**WORK INSTRUCTIONS:** In the entries below, find the lines with the word "parent" and copy them.

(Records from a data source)
● ● ● ● ● ● ●

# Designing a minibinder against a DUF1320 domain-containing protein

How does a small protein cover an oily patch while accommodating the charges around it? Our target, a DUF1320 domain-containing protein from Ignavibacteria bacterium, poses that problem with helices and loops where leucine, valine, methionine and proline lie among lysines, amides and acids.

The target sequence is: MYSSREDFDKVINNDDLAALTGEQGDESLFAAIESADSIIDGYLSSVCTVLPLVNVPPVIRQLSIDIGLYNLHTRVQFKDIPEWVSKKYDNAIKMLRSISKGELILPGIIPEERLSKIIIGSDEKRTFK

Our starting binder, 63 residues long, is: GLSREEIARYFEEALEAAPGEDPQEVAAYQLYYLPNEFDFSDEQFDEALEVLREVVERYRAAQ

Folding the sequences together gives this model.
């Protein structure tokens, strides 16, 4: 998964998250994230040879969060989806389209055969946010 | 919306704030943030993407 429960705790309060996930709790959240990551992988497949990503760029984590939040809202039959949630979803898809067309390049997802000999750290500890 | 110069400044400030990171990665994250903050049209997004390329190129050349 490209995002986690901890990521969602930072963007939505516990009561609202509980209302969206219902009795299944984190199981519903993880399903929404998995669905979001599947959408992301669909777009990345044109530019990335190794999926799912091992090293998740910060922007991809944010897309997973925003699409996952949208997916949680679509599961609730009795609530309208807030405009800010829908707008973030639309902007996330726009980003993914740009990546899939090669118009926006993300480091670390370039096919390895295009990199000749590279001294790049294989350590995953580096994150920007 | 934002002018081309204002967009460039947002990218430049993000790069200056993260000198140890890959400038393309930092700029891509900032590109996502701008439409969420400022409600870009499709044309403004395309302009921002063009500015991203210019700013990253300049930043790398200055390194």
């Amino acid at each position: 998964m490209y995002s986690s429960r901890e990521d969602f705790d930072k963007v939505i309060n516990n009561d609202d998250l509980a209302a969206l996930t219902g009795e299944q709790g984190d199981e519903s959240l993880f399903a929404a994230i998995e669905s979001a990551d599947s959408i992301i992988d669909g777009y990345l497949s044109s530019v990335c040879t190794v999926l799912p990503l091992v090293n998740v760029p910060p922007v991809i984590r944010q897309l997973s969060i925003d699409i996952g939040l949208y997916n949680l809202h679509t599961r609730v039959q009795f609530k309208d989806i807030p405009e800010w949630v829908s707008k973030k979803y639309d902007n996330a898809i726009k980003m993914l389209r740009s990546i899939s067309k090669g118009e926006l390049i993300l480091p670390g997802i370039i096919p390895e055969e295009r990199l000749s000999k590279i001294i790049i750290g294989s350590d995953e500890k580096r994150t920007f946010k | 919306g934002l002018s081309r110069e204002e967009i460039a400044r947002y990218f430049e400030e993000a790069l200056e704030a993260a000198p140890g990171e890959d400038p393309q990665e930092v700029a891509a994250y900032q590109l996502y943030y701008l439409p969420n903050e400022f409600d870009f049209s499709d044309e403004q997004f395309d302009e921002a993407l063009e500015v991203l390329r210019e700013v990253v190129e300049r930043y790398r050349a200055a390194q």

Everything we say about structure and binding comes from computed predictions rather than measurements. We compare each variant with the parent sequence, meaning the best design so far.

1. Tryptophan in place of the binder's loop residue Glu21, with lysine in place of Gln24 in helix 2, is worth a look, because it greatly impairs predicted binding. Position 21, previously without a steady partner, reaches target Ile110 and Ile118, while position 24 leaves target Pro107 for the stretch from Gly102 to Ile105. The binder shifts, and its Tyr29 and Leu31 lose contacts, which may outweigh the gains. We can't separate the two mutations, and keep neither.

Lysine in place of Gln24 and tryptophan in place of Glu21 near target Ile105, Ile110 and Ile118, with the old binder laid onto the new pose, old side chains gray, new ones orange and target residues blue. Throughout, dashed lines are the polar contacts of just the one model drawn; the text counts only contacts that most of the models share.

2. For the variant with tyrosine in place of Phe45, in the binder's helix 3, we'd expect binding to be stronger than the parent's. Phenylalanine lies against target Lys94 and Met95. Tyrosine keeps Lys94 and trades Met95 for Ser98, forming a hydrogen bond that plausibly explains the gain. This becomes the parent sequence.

● ● ● ● ● ● ●

**REPLY TO THE EXERCISE:**
Everything we say about structure and binding comes from computed predictions rather than measurements. We compare each variant with the parent sequence, meaning the best design so far.
2. For the variant with tyrosine in place of Phe45, in the binder's helix 3, we'd expect binding to be stronger than the parent's. Phenylalanine lies against target Lys94 and Met95. Tyrosine keeps Lys94 and trades Met95 for Ser98, forming a hydrogen bond that plausibly explains the gain. This becomes the parent sequence.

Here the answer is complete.